# Grandpa's Crazy Math II: Another Grandpa Mystery

Grandpa says: "This is really a stretch but

Prove to me

S = 0.5 or 1/2

Grandpa and his very lateral thinking!

• Just out of curiosity : Rot13(Znl or vaireg vg naq fnl F.0 = F) – Ak19 Aug 8 '19 at 12:07
• Clever but I am looking for 1/2 – DrD Aug 8 '19 at 12:20
• Could this have something to do with Shear Stress? Shear stress in fluids to be specific. – Abbas Aug 8 '19 at 12:39
• No @Abbas. Grandpa is not that engineering minded. Just crazy. – DrD Aug 8 '19 at 12:42

Maybe Grandpa starts with

SIX = VI

and then (oh no no)

$$S = \frac{VI}{IX} = \frac{V}{X} = \frac{1}{2}$$ (by treating the letters as products and cancelling the $$\small I$$'s).

A stretch - but Grandpa's been flexible before: Why would five hundred and five be same as one?

• Bulls Eye! Great Lateral Thinking @Tom – DrD Aug 16 '19 at 11:38

It is possible that Grandpa deduces his claim from

The numbering on the models of the iPhone (listed here)
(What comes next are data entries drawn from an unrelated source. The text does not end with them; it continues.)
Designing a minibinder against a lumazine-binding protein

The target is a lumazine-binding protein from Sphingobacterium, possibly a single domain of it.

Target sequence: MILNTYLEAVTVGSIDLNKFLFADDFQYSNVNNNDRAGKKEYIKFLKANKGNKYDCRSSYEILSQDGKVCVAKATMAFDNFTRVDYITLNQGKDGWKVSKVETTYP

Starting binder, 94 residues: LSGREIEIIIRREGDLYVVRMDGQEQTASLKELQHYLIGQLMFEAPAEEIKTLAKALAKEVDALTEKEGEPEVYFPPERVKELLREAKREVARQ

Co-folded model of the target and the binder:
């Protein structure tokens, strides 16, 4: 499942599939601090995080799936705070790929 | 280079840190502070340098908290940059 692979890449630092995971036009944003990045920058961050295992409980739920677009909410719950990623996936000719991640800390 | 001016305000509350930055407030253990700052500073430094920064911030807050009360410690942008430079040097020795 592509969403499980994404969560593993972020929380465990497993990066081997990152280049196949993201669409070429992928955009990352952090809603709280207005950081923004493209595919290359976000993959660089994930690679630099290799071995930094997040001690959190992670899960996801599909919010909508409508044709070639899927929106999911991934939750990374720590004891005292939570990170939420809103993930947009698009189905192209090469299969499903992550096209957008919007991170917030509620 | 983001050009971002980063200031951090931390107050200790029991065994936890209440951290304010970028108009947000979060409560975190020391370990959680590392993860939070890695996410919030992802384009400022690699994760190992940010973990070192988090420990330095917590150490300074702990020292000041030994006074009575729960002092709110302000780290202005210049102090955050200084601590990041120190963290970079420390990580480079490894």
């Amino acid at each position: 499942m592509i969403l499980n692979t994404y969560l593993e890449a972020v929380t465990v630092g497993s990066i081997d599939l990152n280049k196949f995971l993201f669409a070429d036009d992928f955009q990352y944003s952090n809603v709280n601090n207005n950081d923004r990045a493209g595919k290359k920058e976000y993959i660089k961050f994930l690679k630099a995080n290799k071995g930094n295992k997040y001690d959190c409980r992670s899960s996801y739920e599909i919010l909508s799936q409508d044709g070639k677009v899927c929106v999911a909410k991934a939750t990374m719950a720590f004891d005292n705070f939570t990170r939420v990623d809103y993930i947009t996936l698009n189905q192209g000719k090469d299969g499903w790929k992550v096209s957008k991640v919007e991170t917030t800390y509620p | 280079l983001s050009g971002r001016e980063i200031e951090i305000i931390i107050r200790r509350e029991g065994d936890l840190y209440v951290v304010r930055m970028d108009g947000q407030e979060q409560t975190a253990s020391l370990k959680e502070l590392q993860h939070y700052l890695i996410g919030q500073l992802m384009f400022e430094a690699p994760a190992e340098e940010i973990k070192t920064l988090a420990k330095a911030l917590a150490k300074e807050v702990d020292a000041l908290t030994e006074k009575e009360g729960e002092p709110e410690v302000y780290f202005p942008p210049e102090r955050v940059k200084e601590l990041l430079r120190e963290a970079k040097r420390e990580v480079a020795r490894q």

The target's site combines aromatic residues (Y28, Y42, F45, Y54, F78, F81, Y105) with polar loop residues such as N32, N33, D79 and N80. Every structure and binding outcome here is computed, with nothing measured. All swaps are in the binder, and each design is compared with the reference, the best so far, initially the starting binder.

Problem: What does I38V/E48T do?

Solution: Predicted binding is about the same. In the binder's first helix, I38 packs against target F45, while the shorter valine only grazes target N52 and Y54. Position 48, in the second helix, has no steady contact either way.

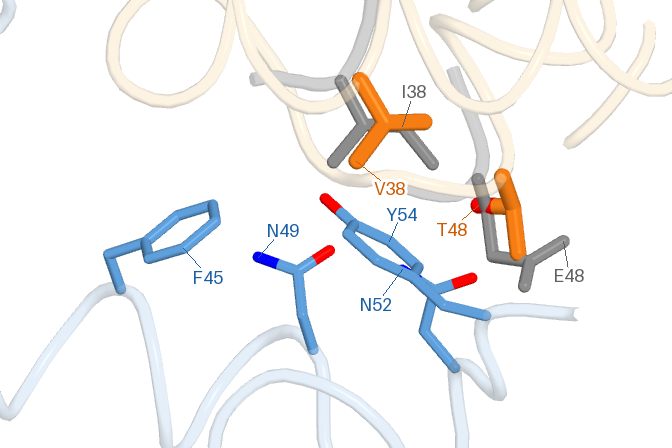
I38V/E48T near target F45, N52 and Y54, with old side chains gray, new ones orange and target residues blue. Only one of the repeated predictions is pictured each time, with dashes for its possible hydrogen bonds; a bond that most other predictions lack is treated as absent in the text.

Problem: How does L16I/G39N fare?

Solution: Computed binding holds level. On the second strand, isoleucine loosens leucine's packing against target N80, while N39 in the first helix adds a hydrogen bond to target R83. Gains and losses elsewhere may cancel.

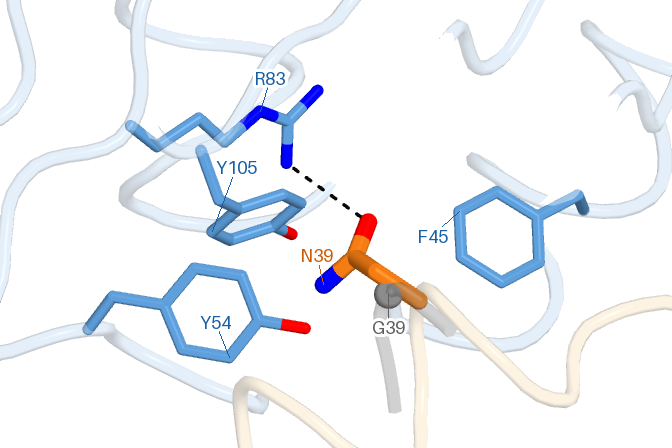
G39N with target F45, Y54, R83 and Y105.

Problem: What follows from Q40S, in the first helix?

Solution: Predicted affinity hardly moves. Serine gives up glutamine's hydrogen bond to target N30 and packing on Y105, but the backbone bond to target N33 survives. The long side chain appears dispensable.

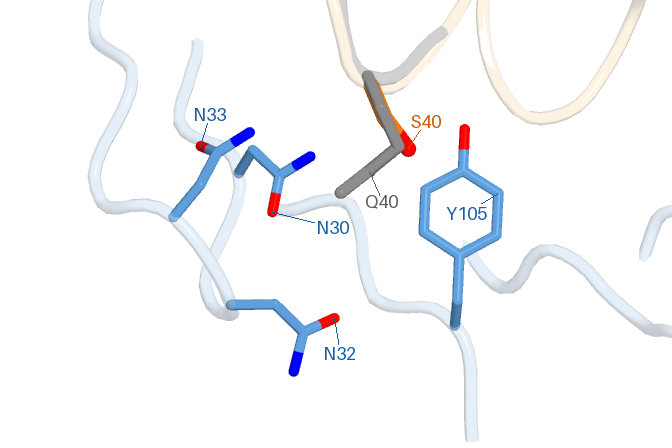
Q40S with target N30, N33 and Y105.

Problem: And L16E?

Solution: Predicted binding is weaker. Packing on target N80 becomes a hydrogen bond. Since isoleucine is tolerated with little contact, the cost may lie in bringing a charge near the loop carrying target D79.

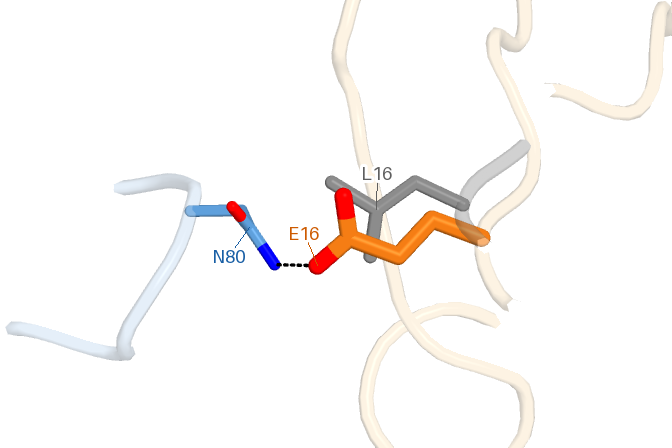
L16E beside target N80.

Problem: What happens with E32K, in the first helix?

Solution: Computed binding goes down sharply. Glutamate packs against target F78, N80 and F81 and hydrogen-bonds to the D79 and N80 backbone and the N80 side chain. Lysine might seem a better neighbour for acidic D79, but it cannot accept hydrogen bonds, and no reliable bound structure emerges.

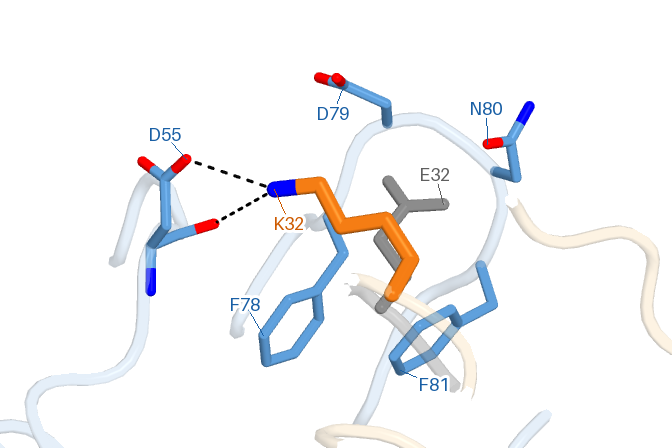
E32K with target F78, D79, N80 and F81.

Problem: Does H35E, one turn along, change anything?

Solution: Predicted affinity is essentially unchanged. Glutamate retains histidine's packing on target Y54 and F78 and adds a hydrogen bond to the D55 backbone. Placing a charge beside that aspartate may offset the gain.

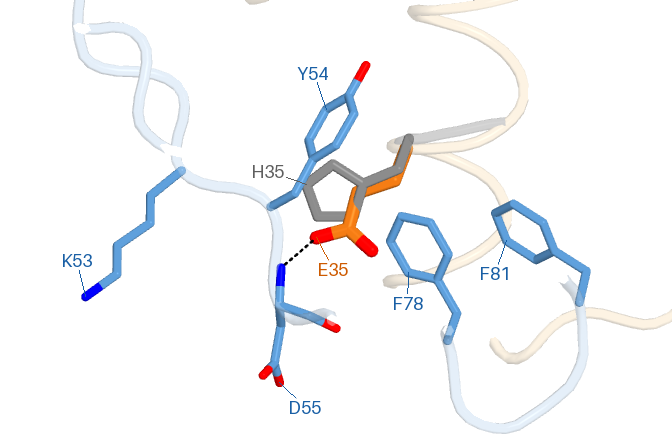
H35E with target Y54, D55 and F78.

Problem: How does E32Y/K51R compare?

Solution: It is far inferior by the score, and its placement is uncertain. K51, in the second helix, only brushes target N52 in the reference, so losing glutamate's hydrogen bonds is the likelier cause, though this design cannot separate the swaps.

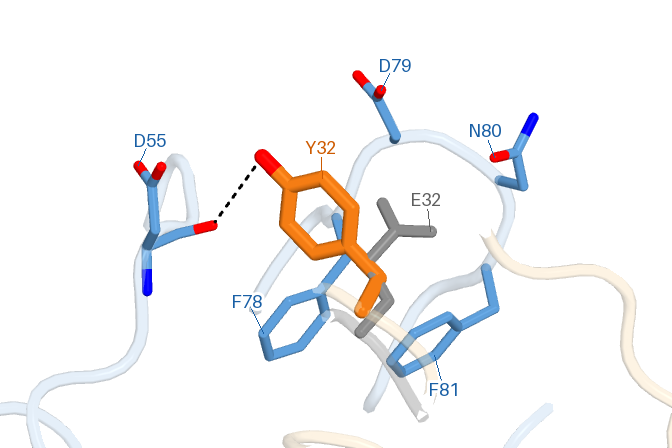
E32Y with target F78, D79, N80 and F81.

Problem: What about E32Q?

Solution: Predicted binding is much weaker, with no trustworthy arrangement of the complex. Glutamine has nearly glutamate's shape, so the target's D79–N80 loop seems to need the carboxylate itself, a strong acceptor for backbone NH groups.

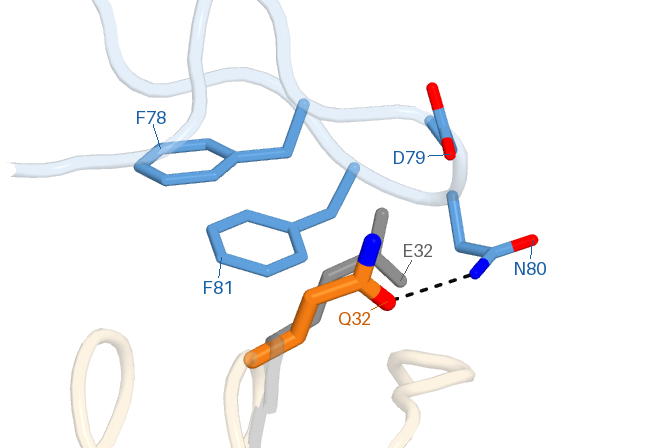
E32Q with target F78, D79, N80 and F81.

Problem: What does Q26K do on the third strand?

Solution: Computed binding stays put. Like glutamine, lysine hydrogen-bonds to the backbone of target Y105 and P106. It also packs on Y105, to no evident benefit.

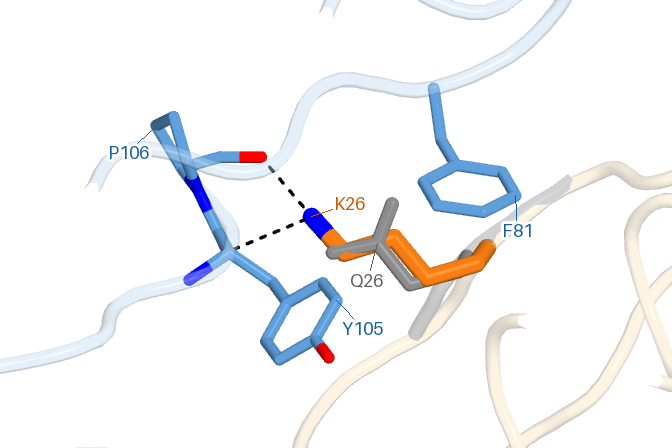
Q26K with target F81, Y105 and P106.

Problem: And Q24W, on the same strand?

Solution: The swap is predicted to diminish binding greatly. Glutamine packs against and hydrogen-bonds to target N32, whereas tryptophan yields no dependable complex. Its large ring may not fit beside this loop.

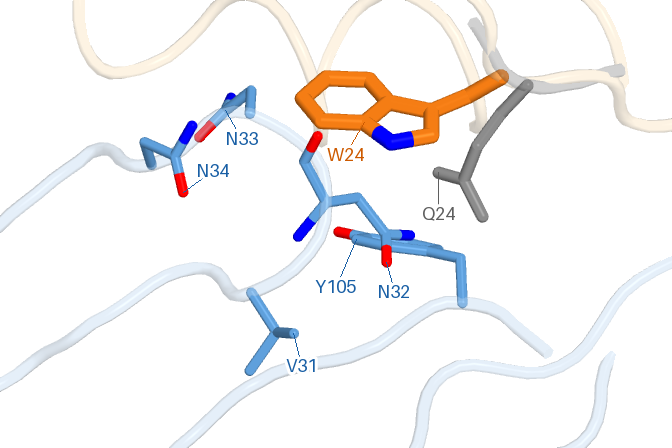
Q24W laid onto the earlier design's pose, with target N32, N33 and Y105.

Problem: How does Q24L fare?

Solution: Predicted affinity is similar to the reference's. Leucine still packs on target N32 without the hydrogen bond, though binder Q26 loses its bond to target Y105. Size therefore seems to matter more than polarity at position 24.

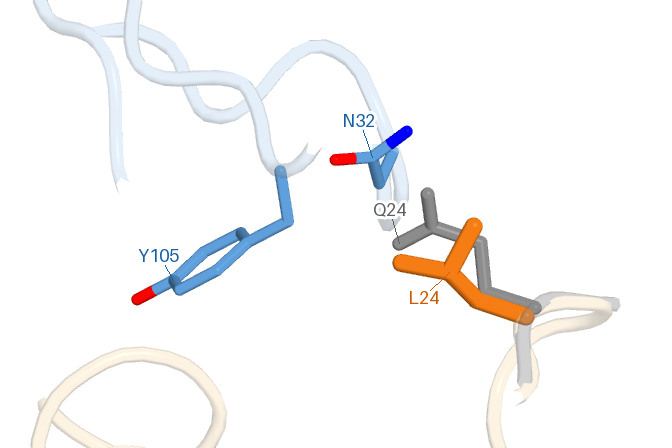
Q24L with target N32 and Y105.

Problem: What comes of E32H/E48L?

Explicitly, the iPhone numbering according to generation is as follows:

1st gen - iPhone
2nd gen - iPhone 3G
3rd gen - iPhone 3GS
4th gen - iPhone 4
5th gen - iPhone 4S
6th gen - iPhone 5 (and iPhone 5C)
7th gen - iPhone 5S
8th gen - iPhone 6 (and Plus)
9th gen - iPhone 6S (and Plus)
10th gen - iPhone 7

If Grandpa were to reasonably assume that the model numbering up to this point follows an arithmetic progression, then it would be fair to say that $$S$$ represents $$0.5$$ or, indeed, $$\frac{1}{2}$$. That is, for example, iPhone 5S is really iPhone 5.5

Of course, the progression is broken in the next generation with iPhone 8 but the argument can still be made that if an intermediate version between iPhone $$N$$ and iPhone $$(N+1)$$ is constructed then it takes on the numbering scheme iPhone $$NS$$ which we can reasonably assume to be equivalent to iPhone $$(N+\frac{1}{2})$$ as it claims a generational position of its own without bias towards its predecessor or descendant.